- Task description:
In the records below, find the line with "Trial 2 combined" and repeat exactly every line from it through the line with "Lys45Arg is shown". Pictures stay out.

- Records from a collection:
******************************

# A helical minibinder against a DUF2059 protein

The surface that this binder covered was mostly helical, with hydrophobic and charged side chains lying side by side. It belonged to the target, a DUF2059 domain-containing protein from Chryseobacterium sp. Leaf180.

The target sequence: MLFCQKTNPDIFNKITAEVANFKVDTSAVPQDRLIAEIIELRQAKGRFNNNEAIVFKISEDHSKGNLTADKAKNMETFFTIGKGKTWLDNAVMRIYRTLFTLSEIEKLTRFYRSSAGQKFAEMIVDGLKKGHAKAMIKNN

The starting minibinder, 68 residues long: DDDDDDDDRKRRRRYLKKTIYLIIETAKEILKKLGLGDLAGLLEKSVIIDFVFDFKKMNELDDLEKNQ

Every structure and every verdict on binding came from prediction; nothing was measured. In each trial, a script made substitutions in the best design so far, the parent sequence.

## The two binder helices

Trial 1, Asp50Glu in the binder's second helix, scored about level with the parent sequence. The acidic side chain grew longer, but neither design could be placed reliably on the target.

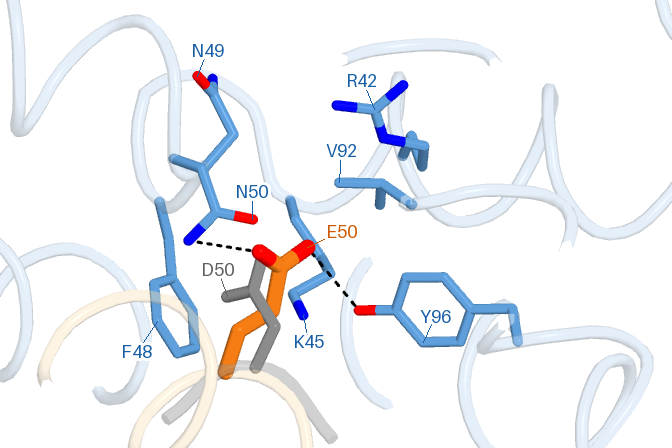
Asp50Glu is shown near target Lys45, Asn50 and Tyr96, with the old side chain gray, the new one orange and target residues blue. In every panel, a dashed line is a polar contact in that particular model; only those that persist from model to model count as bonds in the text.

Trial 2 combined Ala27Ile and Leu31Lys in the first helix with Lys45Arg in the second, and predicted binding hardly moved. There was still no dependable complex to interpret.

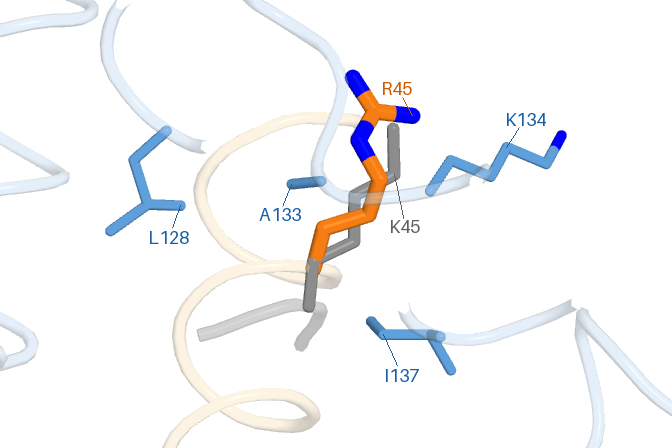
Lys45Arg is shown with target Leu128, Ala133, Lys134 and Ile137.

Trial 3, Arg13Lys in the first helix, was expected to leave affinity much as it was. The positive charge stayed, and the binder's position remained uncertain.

******************************

- Response:
Trial 2 combined Ala27Ile and Leu31Lys in the first helix with Lys45Arg in the second, and predicted binding hardly moved. There was still no dependable complex to interpret.

Lys45Arg is shown with target Leu128, Ala133, Lys134 and Ile137.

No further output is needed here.